I decided to make latkes for dinner. Peeling the potatoes was a mess. I sent slivers of skin flying in the general direction of the garbage can, but mostly paper mached the side of the stove and the floor around it. I broke two fingernails, imagined what it would feel like to snag a hunk of meaty palm flesh, and decided peeling potatoes is the danger no one ever talks about.

Instead of hand-grating the potatoes, I decided to use a yet-untested grating blade attachment on my Cuisinart. I'm not one for reading directions.

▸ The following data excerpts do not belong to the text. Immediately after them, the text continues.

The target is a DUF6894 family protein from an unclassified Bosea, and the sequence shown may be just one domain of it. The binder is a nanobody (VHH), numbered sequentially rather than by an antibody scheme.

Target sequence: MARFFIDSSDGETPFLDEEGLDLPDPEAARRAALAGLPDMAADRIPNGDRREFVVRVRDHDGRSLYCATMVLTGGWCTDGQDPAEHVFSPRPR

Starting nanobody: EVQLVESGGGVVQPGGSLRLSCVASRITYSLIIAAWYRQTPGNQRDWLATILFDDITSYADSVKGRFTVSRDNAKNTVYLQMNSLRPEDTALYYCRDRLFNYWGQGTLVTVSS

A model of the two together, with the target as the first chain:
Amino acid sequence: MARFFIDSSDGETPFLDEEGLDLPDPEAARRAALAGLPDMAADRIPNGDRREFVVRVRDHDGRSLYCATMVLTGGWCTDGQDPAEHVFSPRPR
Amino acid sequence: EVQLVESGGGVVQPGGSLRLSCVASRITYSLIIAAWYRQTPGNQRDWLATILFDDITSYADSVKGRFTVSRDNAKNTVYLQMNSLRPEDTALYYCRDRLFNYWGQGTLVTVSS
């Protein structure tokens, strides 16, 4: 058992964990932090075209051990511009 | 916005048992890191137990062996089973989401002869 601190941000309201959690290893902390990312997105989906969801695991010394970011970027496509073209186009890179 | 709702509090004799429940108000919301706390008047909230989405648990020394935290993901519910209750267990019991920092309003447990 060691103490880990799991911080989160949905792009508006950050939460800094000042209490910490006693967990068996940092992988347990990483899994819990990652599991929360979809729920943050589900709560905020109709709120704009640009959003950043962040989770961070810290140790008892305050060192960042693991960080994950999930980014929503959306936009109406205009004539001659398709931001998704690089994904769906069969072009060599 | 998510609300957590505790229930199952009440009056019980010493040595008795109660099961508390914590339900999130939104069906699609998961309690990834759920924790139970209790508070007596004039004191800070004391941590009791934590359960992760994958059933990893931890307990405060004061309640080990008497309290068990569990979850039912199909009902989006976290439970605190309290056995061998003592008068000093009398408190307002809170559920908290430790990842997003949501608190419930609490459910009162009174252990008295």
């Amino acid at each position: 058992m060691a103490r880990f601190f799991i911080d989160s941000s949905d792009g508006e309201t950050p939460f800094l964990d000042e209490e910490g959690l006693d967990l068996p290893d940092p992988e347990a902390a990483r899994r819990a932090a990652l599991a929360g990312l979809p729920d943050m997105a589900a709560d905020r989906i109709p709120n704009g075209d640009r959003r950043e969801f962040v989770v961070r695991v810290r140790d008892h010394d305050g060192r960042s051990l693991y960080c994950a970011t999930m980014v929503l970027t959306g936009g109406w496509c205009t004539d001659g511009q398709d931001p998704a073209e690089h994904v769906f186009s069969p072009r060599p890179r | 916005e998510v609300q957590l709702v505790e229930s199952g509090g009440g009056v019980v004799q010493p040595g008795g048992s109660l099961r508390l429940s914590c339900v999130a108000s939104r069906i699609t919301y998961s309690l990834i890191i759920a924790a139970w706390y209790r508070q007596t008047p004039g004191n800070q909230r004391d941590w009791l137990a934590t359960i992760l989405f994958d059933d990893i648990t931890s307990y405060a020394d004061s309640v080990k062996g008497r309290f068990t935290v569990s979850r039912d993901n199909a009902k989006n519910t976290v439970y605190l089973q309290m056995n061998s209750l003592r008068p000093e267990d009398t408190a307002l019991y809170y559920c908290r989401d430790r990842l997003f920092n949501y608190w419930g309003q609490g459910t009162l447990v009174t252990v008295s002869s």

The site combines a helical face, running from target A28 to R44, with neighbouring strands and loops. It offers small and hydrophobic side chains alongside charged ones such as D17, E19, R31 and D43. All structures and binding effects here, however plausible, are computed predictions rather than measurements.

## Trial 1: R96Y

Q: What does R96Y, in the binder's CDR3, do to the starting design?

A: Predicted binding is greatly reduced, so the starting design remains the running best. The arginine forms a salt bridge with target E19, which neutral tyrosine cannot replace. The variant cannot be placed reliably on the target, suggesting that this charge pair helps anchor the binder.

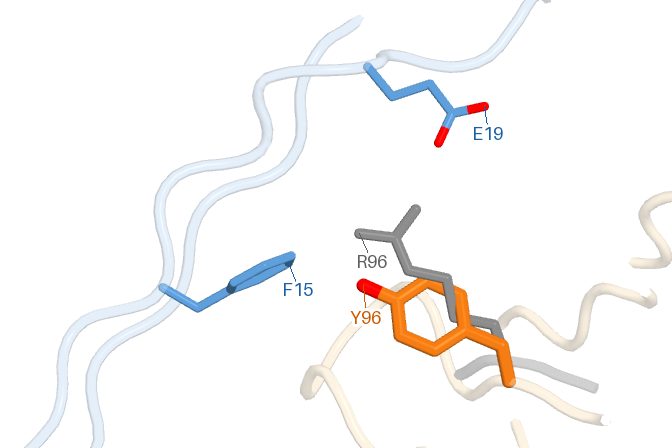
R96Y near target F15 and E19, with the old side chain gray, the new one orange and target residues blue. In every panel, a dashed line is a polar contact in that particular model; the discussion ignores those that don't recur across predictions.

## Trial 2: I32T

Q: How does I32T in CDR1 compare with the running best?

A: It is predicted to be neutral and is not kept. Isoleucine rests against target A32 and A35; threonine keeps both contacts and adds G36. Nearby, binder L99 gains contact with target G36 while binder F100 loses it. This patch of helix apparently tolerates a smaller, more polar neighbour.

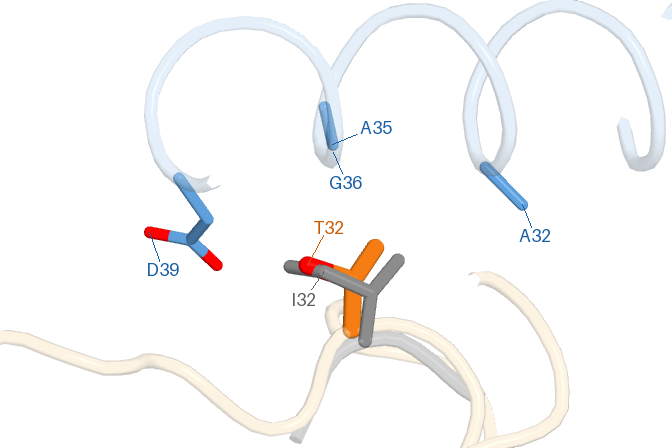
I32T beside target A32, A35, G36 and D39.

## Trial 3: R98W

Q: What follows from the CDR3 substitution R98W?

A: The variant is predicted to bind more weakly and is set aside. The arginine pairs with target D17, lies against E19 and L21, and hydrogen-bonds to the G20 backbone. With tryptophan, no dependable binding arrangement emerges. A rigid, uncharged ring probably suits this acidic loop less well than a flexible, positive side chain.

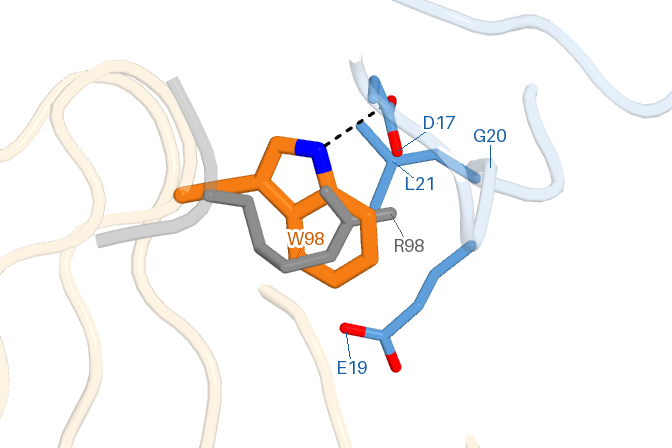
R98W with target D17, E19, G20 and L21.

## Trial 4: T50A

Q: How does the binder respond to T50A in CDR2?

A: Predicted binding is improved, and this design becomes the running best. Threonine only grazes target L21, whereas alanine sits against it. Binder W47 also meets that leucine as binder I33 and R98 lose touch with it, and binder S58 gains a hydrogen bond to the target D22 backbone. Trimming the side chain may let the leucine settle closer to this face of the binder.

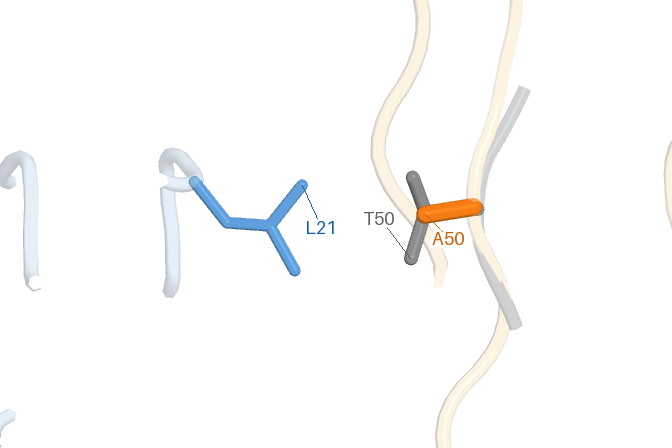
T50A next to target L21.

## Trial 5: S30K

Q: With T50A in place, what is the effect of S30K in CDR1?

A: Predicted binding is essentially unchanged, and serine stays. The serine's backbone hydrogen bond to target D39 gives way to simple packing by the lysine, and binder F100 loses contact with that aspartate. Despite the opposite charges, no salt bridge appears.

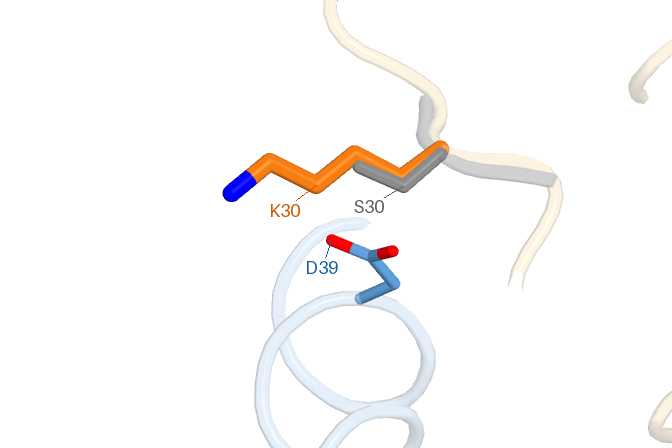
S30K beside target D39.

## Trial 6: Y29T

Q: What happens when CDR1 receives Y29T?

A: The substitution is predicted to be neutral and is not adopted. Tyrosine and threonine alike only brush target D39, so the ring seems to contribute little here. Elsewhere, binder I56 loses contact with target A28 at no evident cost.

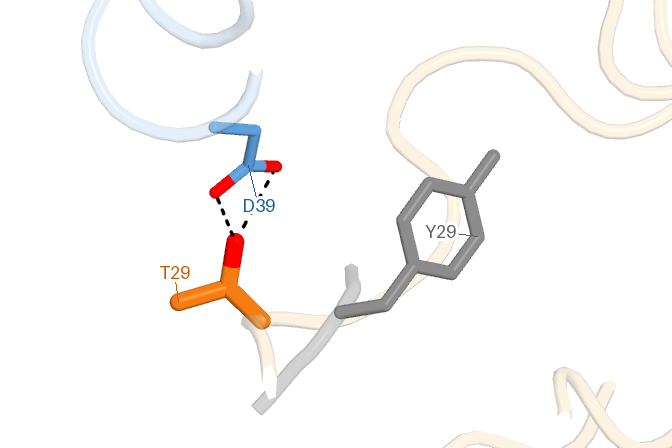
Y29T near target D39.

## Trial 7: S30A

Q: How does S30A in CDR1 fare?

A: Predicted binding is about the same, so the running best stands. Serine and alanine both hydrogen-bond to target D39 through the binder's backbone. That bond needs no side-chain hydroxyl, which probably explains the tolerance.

Usually I think to myself "All sorts of idiots everywhere [do this thing I'm about to do.] I'll treat it like a pop quiz."

I managed to get the grinder stuck in the bowl -- about two cups of potatoes shredded to the consistency of V8 were trapped beneath this plastic attachment plate, about one cup was on sliced and diced on top. I scooped out the mess.

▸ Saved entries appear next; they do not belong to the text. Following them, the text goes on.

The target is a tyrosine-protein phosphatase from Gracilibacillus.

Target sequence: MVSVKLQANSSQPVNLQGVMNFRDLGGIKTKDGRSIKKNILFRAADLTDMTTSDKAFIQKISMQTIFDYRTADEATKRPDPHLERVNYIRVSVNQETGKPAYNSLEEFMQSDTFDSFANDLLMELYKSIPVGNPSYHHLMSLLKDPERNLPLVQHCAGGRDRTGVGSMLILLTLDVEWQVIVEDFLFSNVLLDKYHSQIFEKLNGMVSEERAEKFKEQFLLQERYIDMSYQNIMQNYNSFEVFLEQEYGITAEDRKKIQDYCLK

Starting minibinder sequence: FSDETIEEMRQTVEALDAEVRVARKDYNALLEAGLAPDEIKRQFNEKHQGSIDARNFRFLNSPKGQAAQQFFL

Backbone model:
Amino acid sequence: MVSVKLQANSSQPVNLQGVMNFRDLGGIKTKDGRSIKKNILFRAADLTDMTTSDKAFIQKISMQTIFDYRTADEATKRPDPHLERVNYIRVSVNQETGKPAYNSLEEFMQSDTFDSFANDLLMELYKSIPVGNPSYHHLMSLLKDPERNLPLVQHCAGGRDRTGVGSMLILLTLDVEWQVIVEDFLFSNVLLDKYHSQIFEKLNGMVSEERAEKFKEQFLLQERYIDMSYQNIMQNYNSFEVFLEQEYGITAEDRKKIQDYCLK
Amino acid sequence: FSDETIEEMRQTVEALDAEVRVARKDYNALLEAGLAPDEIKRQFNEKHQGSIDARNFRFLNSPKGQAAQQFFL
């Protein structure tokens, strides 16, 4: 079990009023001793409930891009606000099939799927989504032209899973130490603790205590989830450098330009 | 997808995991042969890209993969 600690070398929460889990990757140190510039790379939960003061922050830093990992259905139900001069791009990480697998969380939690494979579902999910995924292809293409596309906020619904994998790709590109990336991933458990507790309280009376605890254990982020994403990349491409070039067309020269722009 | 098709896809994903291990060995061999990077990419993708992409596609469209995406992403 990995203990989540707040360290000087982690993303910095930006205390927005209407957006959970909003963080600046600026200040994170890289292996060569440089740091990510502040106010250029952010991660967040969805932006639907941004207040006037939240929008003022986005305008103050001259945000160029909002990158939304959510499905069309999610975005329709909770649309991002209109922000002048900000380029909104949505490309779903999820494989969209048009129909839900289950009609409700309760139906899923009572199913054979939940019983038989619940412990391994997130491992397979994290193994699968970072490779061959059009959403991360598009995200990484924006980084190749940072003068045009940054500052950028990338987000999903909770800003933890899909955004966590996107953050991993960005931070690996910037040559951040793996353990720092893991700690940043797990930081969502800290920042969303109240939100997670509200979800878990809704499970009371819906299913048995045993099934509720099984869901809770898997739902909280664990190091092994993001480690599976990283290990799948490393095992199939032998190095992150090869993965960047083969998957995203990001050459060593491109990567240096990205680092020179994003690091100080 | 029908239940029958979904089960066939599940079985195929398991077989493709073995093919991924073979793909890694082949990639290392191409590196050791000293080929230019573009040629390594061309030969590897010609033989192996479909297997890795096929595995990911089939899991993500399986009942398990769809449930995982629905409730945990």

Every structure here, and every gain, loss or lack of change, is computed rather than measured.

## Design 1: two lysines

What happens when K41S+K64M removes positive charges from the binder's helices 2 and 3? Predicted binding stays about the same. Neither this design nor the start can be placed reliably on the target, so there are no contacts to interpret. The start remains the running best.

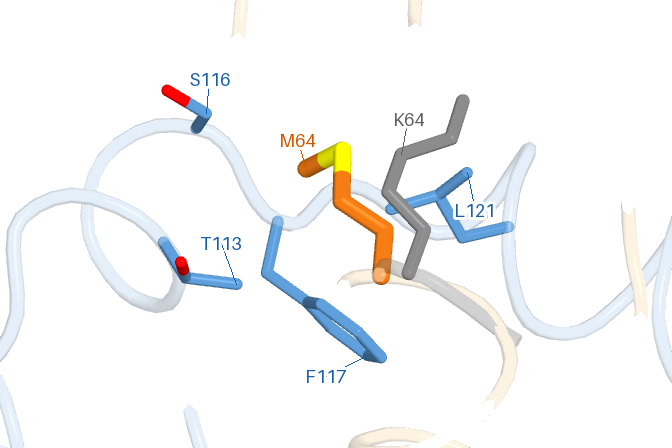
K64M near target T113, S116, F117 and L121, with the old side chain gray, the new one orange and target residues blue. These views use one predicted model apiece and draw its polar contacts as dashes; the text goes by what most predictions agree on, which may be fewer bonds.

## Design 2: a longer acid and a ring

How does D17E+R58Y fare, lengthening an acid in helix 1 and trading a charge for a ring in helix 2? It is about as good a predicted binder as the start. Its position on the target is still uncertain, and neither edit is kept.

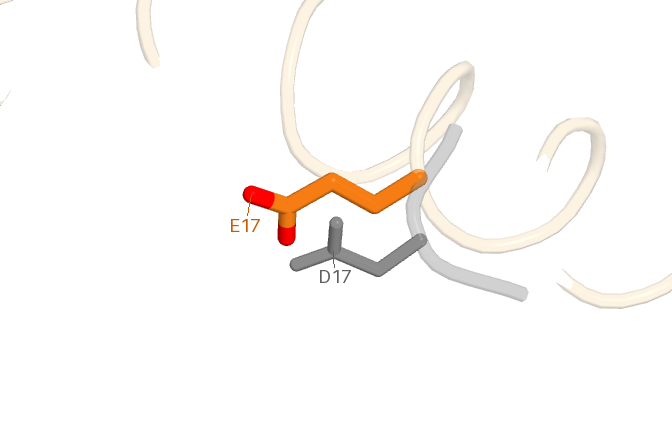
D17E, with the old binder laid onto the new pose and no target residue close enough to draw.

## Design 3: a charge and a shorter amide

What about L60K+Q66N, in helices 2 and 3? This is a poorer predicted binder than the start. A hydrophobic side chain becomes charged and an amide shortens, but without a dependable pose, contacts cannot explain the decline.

First I jiggled the contraption. Then I tried to pry the grater loose with dueling forks jammed into the side of the bowl. I pushed and pulled it. I googled the phrase:

"Cant remove the grater attachment on my 3-cup Handy Prep Cuisinart" -- purposely omitting an apostrophe to maximize results. Not even an empathetic "I don't know" from Yahoo Answers.

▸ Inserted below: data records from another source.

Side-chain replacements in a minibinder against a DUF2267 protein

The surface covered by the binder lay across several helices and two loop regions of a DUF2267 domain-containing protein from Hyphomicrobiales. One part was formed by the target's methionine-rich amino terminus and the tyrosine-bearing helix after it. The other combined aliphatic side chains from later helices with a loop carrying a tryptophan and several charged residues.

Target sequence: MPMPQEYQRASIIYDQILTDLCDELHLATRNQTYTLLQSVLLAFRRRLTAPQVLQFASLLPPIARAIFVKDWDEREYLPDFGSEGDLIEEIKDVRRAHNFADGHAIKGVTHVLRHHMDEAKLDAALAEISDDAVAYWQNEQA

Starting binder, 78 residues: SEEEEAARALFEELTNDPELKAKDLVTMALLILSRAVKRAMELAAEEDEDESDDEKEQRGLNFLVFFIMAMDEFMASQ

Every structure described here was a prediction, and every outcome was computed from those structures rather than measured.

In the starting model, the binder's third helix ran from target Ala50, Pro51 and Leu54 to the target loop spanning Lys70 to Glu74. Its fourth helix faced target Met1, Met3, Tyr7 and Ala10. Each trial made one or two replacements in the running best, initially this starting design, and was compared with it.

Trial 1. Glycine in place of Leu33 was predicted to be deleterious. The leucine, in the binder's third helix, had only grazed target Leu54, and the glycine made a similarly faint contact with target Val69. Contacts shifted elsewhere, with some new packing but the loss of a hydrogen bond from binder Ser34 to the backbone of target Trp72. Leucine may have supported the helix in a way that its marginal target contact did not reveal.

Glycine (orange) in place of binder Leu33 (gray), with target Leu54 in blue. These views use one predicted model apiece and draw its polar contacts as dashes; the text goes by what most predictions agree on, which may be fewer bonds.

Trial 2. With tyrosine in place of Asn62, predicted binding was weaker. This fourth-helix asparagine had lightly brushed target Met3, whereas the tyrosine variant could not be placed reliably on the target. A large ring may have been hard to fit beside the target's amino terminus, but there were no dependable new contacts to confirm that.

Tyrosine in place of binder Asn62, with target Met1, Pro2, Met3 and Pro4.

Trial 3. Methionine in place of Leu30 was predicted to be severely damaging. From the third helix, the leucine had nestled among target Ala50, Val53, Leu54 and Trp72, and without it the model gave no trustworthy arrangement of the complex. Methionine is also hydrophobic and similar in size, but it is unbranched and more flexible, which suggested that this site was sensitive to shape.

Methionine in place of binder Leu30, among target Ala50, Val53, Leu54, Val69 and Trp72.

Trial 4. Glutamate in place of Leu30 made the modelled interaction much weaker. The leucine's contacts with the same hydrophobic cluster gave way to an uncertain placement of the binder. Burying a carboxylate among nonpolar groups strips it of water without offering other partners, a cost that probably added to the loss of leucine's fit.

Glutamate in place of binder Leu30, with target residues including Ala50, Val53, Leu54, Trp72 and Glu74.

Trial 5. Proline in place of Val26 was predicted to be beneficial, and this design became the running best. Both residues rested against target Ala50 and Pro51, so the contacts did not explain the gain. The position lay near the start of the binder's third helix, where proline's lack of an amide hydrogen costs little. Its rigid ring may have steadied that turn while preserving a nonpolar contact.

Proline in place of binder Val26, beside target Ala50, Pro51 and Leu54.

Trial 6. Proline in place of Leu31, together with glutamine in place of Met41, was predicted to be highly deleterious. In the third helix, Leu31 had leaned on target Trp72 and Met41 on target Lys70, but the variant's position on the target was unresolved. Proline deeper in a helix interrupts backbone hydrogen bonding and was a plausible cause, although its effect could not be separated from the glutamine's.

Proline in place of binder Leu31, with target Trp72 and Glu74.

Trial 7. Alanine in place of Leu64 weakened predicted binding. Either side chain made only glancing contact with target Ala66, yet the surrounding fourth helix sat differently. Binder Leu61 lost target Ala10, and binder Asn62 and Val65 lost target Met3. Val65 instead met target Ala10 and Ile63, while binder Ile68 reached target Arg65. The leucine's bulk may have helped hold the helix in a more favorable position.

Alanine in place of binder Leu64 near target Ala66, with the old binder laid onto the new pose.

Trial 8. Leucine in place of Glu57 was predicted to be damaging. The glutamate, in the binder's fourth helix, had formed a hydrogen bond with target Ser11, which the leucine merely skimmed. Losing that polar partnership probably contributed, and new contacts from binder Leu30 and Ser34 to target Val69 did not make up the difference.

Apparently no one else in the world has ever had this problem. I found the instruction manual online, though, and it told me that I shouldn't have this particular problem. That I could try gently wiggling the grater, then give it another tug.

Back in the kitchen, I tripped over a broom. Jammed my finger putting away some flour. Got Tofu in my bangs. Our counter space was covered in dishes. I balanced some dirty forks on the mouth of a box of crackers. I kept dropping things: measuring cups, ingredients.

I tugged at the bowl of the food processor. I banged it on the counter. I set the Cuisinart on the floor, stood on the body, and yanked upward on the stubborn piece of plastic. I started talking to myself. I gave myself permission to cry, but didn't take myself up on it. I imagined throwing the fucker at the wall, through a window, off the deck. Ramming my own head right into it. I sliced myself a hunk of cheese and ate it angrily.

"I'm just going to throw the damn thing away," I decided.

By the time Chuck woke up, my face was on fire and I could only scream "I'm going to throw this fucking thing at the wall!" over and over, each time like it was a brand new thought, each time a little more calmly, a little more diabolically. He tried using his strong mail-sorting fingers. Then he tried pliers. He went google-fishing for answers. Nada.

We decided to let the bowl sit, dry out, maybe it will become magically unstuck. Or maybe I'll lift some weights between now and the next tug.

Perhaps you've never noticed that "Latkes" rhymes with "eff these."

Then, suddenly, I became reinvigorated with that competitive surge that has been curiously missing since about ... 2004? I decided I was going to continue making the latkes, using what I could of the potatoes. I had nothing left to lose. So I started chucking ingredients together, not even measuring things out. For awhile I was making half a recipe; then I forgot and started acting like it was a full recipe. I finished about a dozen pancakes about 15 minutes before Chuck went to work.

They were actually pretty good. We had them with applesauce and sour cream.


Sproactually said...

So, other than that Mrs. Lincoln, how did you like that play?

Suber1 said...

I like the part where you realize that the made latkes 2000 years ago, without Cuisinarts.

chuck said...

The potato wasn't introduced to the middle east until about 400-500 years ago, so no one was making latkes back in 9 A.D.

Unless it was the Incas, but if so they weren't calling them latkes, and they probably had Cuisinarts from their spacemen friends anyway.